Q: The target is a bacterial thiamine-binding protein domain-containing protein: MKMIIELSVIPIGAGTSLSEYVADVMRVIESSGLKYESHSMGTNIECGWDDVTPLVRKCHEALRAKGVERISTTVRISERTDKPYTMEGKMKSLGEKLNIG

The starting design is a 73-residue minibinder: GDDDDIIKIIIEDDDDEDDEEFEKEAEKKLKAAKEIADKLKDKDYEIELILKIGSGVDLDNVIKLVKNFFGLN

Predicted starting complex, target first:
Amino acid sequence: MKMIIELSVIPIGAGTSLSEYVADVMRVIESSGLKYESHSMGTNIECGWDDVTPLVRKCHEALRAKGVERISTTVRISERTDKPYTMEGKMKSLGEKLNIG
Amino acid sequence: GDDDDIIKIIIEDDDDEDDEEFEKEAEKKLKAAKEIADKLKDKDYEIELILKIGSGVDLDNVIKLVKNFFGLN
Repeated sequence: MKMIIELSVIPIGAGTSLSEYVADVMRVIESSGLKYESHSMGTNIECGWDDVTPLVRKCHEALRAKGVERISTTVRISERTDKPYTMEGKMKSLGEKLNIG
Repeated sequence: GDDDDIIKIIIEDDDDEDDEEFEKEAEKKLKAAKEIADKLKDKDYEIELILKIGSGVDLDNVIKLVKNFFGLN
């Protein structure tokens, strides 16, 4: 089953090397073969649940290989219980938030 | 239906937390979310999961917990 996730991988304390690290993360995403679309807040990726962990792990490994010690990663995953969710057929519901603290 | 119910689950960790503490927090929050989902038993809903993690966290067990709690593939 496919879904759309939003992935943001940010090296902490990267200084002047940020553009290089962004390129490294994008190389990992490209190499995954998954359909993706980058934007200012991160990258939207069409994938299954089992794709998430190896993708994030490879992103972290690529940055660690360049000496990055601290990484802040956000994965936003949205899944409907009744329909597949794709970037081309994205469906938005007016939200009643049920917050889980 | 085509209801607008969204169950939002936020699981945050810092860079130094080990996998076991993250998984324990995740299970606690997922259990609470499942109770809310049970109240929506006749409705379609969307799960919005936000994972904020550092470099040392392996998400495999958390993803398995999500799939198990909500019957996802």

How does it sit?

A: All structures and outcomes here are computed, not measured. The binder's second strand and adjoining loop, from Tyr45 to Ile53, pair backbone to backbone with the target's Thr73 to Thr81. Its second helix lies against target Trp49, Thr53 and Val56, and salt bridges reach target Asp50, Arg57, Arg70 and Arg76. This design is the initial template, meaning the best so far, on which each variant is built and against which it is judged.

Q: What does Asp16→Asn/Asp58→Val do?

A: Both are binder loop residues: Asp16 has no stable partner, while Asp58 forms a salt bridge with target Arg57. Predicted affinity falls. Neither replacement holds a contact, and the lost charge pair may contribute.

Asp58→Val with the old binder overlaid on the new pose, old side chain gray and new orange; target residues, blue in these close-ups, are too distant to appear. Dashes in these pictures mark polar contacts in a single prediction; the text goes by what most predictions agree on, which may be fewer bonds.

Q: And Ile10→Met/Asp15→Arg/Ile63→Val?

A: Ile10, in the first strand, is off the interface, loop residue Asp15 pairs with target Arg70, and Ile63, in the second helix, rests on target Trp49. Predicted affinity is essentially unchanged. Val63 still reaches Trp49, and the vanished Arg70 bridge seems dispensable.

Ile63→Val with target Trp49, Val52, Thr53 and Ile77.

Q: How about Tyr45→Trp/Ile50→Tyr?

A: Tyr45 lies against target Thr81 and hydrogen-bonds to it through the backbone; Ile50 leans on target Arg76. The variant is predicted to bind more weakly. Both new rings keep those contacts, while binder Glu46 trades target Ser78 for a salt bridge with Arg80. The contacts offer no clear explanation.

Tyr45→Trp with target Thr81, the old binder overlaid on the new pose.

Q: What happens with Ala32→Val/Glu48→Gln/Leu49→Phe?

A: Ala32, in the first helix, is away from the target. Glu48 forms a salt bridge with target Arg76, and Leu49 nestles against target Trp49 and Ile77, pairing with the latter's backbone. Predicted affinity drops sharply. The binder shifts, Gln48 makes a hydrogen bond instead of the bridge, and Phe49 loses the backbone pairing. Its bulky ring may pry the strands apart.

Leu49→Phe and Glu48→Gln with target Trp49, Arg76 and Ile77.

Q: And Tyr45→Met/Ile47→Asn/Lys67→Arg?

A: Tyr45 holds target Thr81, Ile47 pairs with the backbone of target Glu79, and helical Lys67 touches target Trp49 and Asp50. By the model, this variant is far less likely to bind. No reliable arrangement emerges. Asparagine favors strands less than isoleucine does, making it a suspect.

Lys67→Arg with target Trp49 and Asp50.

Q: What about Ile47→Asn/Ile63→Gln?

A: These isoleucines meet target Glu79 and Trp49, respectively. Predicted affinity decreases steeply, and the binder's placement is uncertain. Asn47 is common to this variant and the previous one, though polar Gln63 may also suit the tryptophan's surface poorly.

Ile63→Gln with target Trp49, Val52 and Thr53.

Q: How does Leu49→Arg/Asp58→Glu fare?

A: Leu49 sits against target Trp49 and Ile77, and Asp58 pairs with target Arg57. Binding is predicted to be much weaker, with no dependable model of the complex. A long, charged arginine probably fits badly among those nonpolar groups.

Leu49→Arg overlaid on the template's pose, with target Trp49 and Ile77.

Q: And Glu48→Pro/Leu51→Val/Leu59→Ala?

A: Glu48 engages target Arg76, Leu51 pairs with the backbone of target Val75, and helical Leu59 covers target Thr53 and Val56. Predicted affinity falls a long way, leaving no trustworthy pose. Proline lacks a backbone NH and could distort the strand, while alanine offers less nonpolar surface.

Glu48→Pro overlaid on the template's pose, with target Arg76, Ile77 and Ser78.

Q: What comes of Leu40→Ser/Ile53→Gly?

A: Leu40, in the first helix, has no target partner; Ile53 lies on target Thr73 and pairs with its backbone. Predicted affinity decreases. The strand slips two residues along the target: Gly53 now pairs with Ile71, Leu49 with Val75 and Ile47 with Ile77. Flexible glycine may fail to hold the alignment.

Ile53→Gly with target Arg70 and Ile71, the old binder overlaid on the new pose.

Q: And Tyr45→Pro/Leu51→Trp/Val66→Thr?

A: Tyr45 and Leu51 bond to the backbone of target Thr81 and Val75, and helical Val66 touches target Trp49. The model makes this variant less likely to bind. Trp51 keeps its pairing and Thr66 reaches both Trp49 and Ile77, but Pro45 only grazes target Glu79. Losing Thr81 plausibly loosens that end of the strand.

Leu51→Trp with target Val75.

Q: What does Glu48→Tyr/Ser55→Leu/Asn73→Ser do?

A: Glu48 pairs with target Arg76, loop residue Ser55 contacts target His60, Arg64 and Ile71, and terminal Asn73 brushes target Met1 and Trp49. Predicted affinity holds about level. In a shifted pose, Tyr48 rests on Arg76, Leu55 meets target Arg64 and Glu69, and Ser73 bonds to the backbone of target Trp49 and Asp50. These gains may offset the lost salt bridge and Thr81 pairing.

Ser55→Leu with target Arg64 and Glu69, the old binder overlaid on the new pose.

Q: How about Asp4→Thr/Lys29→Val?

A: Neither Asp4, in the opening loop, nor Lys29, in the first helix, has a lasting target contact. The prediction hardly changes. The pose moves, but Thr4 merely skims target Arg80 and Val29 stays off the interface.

THE PROBLEM | Look through the entries above and copy each line that has "makes" in it.

EXERCISE ANSWER |
A: Ala32, in the first helix, is away from the target. Glu48 forms a salt bridge with target Arg76, and Leu49 nestles against target Trp49 and Ile77, pairing with the latter's backbone. Predicted affinity drops sharply. The binder shifts, Gln48 makes a hydrogen bond instead of the bridge, and Phe49 loses the backbone pairing. Its bulky ring may pry the strands apart.
A: Tyr45 and Leu51 bond to the backbone of target Thr81 and Val75, and helical Val66 touches target Trp49. The model makes this variant less likely to bind. Trp51 keeps its pairing and Thr66 reaches both Trp49 and Ile77, but Pro45 only grazes target Glu79. Losing Thr81 plausibly loosens that end of the strand.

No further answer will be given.